:: Records for this task
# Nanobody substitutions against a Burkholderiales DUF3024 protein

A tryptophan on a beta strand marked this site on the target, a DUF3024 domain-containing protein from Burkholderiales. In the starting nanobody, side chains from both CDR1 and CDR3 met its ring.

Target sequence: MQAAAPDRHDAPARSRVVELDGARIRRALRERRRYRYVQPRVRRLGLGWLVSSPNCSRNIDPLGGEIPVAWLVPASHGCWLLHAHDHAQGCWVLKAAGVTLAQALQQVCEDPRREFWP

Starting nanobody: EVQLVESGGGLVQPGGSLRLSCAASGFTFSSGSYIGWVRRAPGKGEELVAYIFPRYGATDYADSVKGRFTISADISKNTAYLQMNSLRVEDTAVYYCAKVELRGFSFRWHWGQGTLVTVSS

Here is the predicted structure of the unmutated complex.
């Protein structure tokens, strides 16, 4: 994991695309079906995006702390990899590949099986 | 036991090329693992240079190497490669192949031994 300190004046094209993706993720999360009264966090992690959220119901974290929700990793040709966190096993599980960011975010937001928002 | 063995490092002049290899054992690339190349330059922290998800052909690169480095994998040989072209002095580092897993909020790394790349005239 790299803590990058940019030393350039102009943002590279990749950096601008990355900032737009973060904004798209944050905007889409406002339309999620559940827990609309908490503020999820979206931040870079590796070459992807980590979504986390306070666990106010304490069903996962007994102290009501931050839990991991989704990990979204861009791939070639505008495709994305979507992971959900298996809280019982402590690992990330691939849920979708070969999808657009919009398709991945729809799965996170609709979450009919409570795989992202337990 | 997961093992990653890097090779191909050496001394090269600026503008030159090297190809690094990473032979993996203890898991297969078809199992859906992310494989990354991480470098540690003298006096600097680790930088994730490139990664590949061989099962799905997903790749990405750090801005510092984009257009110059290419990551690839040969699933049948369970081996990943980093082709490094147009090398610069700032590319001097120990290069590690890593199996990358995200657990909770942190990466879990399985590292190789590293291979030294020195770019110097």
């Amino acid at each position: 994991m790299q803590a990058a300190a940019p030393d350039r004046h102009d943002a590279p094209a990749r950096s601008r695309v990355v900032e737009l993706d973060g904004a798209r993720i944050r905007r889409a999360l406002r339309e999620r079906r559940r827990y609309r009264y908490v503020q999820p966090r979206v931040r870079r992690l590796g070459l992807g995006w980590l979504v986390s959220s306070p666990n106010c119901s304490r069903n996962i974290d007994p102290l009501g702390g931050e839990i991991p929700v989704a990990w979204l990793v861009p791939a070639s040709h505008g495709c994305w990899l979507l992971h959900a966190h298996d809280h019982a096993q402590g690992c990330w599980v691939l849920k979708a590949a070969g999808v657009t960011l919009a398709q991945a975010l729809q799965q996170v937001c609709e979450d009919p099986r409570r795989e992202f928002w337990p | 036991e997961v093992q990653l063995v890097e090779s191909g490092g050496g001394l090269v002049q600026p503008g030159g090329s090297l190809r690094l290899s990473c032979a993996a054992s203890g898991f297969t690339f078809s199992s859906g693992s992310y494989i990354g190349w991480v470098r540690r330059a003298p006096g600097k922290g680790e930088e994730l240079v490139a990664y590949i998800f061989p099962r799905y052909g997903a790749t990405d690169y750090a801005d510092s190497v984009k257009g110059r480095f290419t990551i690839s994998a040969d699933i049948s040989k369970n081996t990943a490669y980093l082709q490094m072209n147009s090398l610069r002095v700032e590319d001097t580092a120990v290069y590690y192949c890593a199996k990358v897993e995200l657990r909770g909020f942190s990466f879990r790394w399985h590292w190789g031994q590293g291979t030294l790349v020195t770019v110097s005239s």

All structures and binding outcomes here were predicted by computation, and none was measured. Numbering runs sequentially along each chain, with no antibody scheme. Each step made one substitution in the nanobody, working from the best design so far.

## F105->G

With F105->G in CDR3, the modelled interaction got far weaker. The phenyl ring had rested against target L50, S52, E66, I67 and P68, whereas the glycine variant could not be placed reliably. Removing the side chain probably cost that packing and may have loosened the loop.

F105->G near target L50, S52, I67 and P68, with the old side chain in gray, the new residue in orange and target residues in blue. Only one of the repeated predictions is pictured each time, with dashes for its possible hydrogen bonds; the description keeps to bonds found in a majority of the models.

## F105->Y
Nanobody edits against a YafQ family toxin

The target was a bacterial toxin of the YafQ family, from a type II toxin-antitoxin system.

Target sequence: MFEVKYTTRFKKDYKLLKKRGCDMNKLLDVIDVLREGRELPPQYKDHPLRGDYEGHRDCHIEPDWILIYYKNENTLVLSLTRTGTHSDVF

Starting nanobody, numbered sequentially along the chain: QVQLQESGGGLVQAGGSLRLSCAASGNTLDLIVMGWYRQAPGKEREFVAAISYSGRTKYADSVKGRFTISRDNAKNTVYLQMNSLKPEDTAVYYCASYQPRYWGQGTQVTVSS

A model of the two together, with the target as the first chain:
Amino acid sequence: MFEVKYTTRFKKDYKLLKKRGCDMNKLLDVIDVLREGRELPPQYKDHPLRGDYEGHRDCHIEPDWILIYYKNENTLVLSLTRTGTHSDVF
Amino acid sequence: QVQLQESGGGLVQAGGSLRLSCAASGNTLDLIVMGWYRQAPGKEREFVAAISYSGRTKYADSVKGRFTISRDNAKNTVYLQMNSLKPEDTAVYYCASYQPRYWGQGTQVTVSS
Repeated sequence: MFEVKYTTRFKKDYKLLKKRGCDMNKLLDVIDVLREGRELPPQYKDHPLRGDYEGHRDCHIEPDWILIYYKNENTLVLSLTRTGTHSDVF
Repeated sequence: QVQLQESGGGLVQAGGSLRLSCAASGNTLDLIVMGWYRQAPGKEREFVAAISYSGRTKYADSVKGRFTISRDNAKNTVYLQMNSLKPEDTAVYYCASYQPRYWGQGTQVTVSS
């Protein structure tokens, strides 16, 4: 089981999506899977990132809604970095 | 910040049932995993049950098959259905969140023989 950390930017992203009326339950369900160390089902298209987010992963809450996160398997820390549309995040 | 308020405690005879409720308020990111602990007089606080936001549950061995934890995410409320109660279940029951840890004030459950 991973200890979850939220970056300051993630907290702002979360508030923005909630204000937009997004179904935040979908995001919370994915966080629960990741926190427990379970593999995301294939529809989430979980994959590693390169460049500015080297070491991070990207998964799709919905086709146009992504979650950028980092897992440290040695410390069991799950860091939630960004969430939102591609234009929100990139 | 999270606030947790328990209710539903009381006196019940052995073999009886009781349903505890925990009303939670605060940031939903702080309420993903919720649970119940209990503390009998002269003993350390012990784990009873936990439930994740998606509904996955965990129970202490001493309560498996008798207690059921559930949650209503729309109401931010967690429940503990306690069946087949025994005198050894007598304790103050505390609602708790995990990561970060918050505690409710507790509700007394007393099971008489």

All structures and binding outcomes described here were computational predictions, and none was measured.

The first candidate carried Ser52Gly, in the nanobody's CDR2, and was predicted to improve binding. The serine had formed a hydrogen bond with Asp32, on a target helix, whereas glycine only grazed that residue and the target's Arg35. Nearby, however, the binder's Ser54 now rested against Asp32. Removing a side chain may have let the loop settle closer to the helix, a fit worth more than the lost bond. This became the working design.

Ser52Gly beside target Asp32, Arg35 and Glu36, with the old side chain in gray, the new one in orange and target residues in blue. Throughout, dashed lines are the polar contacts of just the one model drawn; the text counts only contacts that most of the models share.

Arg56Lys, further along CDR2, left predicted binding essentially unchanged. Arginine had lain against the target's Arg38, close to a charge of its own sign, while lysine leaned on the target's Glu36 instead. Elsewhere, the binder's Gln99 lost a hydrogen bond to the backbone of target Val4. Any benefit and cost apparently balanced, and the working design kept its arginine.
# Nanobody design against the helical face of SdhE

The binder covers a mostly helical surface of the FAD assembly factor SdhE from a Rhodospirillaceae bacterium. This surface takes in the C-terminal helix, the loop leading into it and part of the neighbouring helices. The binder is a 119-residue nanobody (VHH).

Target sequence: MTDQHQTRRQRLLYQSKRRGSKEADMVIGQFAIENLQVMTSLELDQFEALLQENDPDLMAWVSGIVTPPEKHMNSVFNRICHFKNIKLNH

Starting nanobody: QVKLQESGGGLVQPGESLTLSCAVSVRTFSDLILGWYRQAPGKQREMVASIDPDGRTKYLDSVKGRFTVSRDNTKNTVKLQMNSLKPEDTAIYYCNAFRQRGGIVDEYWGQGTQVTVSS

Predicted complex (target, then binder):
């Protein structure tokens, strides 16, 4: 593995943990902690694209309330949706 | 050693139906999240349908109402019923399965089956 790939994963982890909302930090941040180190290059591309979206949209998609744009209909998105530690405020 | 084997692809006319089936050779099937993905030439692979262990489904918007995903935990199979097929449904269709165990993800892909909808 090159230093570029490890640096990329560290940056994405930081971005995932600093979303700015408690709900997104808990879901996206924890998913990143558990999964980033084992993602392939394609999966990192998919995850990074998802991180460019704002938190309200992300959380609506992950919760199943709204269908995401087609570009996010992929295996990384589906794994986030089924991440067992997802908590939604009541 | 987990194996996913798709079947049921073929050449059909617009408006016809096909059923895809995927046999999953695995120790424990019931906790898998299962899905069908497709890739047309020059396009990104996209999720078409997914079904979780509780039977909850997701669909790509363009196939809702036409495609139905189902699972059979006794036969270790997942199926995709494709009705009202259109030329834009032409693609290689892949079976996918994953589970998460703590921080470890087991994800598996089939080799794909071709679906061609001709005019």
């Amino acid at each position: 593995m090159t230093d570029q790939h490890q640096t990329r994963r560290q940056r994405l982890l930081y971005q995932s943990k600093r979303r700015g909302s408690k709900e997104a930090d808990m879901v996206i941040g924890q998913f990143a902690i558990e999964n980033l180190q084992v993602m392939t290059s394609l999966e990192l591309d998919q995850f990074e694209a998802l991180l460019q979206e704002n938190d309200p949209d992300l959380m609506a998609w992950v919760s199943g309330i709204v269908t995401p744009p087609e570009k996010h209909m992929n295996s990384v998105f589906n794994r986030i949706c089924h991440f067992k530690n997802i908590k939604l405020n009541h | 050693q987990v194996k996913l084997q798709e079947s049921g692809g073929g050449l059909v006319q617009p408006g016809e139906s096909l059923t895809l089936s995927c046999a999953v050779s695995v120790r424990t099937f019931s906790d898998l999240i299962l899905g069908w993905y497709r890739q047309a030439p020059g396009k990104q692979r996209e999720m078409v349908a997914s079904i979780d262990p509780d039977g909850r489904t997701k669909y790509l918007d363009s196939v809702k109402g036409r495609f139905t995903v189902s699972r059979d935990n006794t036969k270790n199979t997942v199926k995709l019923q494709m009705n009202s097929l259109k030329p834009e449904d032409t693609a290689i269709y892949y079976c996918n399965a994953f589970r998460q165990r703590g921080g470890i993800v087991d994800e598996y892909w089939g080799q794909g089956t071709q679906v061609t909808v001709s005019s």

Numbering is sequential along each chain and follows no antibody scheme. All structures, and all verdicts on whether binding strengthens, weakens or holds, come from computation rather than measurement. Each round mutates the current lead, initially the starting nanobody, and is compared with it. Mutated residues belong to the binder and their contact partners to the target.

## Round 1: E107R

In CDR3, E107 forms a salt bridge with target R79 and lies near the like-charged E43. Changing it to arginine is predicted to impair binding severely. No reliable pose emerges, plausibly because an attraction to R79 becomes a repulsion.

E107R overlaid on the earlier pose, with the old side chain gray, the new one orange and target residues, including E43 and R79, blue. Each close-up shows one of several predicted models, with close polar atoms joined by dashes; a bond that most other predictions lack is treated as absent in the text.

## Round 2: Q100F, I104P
::::
:: Records for this task
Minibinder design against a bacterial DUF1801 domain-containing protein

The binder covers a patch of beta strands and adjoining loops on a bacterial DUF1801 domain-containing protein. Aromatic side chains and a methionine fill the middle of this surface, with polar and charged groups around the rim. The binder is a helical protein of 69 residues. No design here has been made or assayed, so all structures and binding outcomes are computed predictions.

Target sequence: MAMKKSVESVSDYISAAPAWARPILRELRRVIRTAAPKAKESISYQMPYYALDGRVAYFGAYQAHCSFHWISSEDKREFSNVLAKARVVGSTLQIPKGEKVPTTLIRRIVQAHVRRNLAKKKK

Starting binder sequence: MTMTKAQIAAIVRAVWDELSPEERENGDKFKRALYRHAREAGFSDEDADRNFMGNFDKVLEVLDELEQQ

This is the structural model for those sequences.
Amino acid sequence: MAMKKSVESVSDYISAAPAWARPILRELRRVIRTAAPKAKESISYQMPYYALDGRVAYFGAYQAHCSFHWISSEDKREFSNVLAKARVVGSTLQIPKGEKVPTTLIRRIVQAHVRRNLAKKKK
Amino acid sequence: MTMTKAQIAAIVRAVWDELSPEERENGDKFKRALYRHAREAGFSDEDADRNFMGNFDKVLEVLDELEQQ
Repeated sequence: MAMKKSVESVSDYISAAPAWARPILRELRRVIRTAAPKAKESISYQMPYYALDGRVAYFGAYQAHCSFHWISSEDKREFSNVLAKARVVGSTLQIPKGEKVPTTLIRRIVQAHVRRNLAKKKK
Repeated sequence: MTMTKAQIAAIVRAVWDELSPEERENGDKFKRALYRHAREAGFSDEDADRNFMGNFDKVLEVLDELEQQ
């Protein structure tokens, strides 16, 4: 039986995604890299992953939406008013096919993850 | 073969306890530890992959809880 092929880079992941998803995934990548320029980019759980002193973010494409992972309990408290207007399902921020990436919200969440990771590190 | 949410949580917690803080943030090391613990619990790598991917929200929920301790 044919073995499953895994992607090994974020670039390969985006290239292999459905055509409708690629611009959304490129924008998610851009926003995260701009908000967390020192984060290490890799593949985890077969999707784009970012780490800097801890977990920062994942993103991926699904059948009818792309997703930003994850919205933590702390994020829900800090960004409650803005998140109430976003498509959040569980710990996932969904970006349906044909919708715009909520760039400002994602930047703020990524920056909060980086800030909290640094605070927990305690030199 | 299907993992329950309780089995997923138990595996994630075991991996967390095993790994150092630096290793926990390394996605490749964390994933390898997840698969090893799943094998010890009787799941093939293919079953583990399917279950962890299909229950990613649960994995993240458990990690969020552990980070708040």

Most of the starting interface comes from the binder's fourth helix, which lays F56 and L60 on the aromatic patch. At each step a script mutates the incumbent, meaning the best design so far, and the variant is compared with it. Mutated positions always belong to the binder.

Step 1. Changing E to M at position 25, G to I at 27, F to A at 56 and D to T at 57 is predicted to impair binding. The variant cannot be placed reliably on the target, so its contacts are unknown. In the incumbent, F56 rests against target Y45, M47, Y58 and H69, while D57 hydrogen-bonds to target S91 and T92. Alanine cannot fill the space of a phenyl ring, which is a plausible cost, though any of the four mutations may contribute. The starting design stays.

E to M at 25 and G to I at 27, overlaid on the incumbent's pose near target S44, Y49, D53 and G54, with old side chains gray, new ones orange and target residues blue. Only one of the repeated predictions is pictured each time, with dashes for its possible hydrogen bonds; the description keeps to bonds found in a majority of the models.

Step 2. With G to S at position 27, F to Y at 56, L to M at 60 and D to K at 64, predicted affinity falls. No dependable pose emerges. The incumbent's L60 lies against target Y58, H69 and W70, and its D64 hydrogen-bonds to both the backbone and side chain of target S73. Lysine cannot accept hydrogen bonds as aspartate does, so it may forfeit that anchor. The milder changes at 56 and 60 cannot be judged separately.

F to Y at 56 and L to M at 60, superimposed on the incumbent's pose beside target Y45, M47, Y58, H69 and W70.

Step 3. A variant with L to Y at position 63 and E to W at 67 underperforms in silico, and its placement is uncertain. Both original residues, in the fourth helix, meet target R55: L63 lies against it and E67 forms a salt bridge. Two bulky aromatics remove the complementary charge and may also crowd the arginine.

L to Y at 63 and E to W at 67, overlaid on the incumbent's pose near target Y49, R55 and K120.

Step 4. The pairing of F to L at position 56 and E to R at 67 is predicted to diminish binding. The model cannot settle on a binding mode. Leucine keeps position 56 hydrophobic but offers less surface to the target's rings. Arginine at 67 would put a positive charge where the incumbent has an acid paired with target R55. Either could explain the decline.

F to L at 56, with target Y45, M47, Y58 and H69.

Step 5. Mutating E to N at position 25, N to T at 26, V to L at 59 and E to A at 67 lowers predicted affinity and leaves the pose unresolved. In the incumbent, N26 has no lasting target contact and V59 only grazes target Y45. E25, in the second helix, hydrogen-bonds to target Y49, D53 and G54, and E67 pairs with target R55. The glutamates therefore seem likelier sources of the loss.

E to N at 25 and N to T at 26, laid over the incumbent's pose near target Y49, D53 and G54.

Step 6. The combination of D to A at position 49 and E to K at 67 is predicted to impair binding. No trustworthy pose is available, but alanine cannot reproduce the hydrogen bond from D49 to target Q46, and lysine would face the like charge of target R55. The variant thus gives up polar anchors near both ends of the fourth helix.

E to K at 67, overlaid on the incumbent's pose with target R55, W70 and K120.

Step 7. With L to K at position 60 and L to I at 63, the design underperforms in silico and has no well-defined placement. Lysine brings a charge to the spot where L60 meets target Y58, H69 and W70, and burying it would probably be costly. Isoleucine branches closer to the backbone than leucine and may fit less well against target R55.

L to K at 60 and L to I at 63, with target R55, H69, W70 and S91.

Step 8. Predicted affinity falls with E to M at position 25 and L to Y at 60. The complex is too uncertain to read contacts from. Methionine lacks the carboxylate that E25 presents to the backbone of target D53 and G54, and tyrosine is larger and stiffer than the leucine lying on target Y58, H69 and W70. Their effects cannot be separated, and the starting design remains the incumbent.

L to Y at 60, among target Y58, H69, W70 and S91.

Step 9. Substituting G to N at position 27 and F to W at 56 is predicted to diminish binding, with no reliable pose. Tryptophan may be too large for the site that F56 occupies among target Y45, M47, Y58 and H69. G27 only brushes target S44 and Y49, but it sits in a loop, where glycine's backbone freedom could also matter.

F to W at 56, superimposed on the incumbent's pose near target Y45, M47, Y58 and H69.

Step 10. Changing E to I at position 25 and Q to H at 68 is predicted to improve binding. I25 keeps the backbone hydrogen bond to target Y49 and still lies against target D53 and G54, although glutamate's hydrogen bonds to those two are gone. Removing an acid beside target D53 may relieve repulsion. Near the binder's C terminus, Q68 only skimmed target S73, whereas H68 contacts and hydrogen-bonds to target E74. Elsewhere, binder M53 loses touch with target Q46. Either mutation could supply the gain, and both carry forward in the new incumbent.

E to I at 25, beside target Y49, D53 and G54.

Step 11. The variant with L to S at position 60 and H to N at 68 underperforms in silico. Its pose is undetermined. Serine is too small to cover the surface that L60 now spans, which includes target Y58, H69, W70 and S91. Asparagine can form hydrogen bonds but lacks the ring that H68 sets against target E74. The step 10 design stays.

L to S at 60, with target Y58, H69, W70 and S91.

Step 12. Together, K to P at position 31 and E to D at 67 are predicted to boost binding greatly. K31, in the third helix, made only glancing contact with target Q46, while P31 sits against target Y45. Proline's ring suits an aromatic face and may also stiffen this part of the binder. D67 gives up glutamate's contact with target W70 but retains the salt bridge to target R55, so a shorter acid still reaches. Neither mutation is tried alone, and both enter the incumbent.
::::
§ Aim of the task: For this exercise, output exactly the lines above from the line with "# Nanobody substitutions" to the line with "Here is the", counting both, and leave out the rest.

§ Solution for this problem:
# Nanobody substitutions against a Burkholderiales DUF3024 protein

A tryptophan on a beta strand marked this site on the target, a DUF3024 domain-containing protein from Burkholderiales. In the starting nanobody, side chains from both CDR1 and CDR3 met its ring.

Target sequence: MQAAAPDRHDAPARSRVVELDGARIRRALRERRRYRYVQPRVRRLGLGWLVSSPNCSRNIDPLGGEIPVAWLVPASHGCWLLHAHDHAQGCWVLKAAGVTLAQALQQVCEDPRREFWP

Starting nanobody: EVQLVESGGGLVQPGGSLRLSCAASGFTFSSGSYIGWVRRAPGKGEELVAYIFPRYGATDYADSVKGRFTISADISKNTAYLQMNSLRVEDTAVYYCAKVELRGFSFRWHWGQGTLVTVSS

Here is the predicted structure of the unmutated complex.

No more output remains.